Riguardo agli attentati di Parigi lo shaykh afferma che «tra i modi di difendere l’Islam e il suo profeta non ci sono l’uccisione barbara e i massacri, il cui prezzo è pagato dai musulmani di ogni parte del mondo», e precisa che «i musulmani sono ovunque chiamati a condannare e a rifiutare pubblicamente atti criminali come questo». Tuttavia, interrogato su come sia possibile che un persona che pronuncia la shahâda (la professione di fede) decapiti un altro uomo e dichiari di essere musulmano, al-Tayyib fa riferimento alla distinzione tra peccatore e miscredente, tema cruciale e dibattuto nell’Islam fin dalla primissima riflessione teologica (VII secolo).

I jihadisti restano musulmani e non possono essere dichiarati miscredenti, altrimenti si aprirebbe un ciclo di condanne reciproche senza fine. Si domanda infatti al-Tayyib: «In quale fattispecie rientra un musulmano che decapita un altro musulmano? Nel taglione. Deve essere ucciso così come ha ucciso, ma non è un miscredente, perché la miscredenza è un’altra cosa e colui che crede in Dio, nei suoi angeli, nei suoi libri, nel suo profeta, nel giorno del giudizio e nei decreti divini è un credente e non può essere accusato di non esserlo. E se commette un peccato grave come uccidere un uomo o bere del vino diventa un miscredente? No. (…) Se apriamo la porta dell’anatema non si salverà nessuno».

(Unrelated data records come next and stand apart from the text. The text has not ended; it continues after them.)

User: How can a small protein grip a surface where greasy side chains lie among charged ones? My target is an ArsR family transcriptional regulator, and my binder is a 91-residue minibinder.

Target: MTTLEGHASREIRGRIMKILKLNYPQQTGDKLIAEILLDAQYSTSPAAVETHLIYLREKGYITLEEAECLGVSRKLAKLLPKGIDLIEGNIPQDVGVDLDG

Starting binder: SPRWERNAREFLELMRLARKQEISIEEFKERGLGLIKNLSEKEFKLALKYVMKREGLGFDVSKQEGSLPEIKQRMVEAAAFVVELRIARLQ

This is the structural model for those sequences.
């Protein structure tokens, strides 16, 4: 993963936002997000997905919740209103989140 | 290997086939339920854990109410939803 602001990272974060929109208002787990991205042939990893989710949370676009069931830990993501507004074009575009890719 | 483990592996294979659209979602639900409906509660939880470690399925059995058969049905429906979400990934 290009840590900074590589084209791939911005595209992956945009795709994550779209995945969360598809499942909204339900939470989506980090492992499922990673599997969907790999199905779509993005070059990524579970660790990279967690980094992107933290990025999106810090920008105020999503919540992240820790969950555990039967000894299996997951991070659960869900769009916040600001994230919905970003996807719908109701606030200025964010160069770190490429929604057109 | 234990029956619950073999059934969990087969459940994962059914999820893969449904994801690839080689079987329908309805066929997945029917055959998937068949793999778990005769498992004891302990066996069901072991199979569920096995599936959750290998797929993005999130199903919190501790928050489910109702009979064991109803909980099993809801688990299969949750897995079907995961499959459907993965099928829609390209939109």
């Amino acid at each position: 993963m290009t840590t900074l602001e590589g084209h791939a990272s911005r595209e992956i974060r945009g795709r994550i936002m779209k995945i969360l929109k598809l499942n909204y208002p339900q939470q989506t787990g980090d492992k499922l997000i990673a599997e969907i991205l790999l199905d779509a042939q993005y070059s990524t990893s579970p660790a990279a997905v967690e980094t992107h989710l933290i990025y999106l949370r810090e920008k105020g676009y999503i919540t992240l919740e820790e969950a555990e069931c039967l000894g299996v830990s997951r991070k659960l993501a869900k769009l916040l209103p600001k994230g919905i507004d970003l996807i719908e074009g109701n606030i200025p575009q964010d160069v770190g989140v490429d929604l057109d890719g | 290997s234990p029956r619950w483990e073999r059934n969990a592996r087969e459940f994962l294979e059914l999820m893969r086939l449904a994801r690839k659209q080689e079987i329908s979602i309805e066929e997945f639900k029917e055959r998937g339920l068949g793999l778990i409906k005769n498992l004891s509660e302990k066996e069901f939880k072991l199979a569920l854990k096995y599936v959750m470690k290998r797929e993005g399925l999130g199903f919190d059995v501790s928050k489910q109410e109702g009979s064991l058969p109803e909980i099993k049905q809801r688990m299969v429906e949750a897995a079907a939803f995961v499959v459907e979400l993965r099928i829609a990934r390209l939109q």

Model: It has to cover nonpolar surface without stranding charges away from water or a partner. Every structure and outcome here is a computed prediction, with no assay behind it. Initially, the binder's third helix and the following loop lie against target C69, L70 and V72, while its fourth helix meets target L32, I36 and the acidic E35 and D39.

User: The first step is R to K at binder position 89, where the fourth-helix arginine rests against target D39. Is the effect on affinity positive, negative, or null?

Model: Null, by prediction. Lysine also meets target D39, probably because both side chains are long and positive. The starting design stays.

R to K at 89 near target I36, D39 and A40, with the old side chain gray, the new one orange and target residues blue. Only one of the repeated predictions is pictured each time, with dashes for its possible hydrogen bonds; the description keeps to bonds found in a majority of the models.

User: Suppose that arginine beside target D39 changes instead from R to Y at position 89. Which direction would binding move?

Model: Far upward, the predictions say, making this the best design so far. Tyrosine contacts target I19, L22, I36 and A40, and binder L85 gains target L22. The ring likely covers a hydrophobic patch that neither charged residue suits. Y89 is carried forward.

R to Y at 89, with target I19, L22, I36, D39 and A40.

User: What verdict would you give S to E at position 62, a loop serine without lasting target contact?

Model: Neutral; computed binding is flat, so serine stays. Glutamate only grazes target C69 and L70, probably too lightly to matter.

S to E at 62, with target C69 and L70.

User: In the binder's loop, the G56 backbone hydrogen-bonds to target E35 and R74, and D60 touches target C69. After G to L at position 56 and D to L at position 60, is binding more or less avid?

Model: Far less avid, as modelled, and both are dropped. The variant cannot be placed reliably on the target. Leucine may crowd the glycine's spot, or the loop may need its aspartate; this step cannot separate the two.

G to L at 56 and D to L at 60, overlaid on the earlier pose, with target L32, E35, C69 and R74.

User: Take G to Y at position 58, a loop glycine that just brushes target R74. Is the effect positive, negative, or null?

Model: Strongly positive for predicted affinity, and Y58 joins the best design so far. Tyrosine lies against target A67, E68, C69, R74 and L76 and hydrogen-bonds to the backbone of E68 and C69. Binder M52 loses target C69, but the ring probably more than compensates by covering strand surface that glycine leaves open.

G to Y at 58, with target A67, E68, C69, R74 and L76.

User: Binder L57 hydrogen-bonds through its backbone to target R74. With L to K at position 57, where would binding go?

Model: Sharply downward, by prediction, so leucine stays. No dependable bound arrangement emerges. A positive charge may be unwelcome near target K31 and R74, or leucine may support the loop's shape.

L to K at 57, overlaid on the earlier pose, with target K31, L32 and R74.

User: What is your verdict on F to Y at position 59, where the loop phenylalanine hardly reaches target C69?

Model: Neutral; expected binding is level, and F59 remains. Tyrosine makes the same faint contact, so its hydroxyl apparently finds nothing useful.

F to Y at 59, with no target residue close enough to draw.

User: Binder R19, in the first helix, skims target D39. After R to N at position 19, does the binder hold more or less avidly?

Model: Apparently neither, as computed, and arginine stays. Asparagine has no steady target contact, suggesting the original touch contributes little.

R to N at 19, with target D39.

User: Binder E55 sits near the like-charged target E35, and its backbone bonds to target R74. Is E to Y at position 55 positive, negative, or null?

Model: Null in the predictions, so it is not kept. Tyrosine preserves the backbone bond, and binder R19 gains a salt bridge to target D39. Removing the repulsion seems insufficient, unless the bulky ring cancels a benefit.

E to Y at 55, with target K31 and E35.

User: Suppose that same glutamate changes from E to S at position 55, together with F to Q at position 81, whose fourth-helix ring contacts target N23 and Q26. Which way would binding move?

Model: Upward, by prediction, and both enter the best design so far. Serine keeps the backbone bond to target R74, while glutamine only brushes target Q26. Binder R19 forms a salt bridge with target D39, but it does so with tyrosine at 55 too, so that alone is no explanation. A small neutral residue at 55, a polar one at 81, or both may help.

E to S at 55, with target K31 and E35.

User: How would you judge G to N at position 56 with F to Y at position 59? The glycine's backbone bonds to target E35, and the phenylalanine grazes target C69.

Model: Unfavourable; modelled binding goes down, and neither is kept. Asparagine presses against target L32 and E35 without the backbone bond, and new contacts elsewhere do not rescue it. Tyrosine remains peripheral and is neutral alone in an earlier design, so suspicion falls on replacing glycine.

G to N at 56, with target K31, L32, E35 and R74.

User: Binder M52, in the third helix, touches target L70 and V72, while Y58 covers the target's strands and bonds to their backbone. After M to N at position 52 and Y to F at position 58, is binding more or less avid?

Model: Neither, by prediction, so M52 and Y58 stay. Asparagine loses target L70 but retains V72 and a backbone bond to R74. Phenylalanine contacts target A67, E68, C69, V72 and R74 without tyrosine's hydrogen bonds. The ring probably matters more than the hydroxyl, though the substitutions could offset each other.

È infine interessante rilevare l’insistenza con cui al-Tayyib si premura di delimitare la funzione e le prerogative della moschea di al-Azhar, un’istituzione che a torto viene spesso descritta come il centro del sunnismo mondiale o addirittura il “Vaticano dell’Islam”: «L’opinione di al-Azhar non è vincolante, e noi non siamo una magistratura che emette sentenze né un organo esecutivo che può promulgare dei decreti. Non abbiamo un bastone con cui punire chi non si conforma alla nostra opinione. (…) Non esercitiamo alcuna tutela né siamo un potere religioso». In generale, l’imam non nega l’esistenza di problemi all’interno della moschea, ma respinge sistematicamente i tentativi di dipingerla come fomentatrice di quella violenza di cui parte dell’Islam è oggi malato. Le parole di al-Tayyib sono rappresentative di una cultura religiosa probabilmente piuttosto diffusa nelle società islamiche, che condanna senza reticenze le violenze perpetrate in nome di Dio, ma è in maggiore difficoltà quando deve interloquire positivamente con le istanze della società contemporanea e con le aspirazioni che le Rivoluzioni arabe hanno portato in superficie anche se in maniera apparentemente fugace.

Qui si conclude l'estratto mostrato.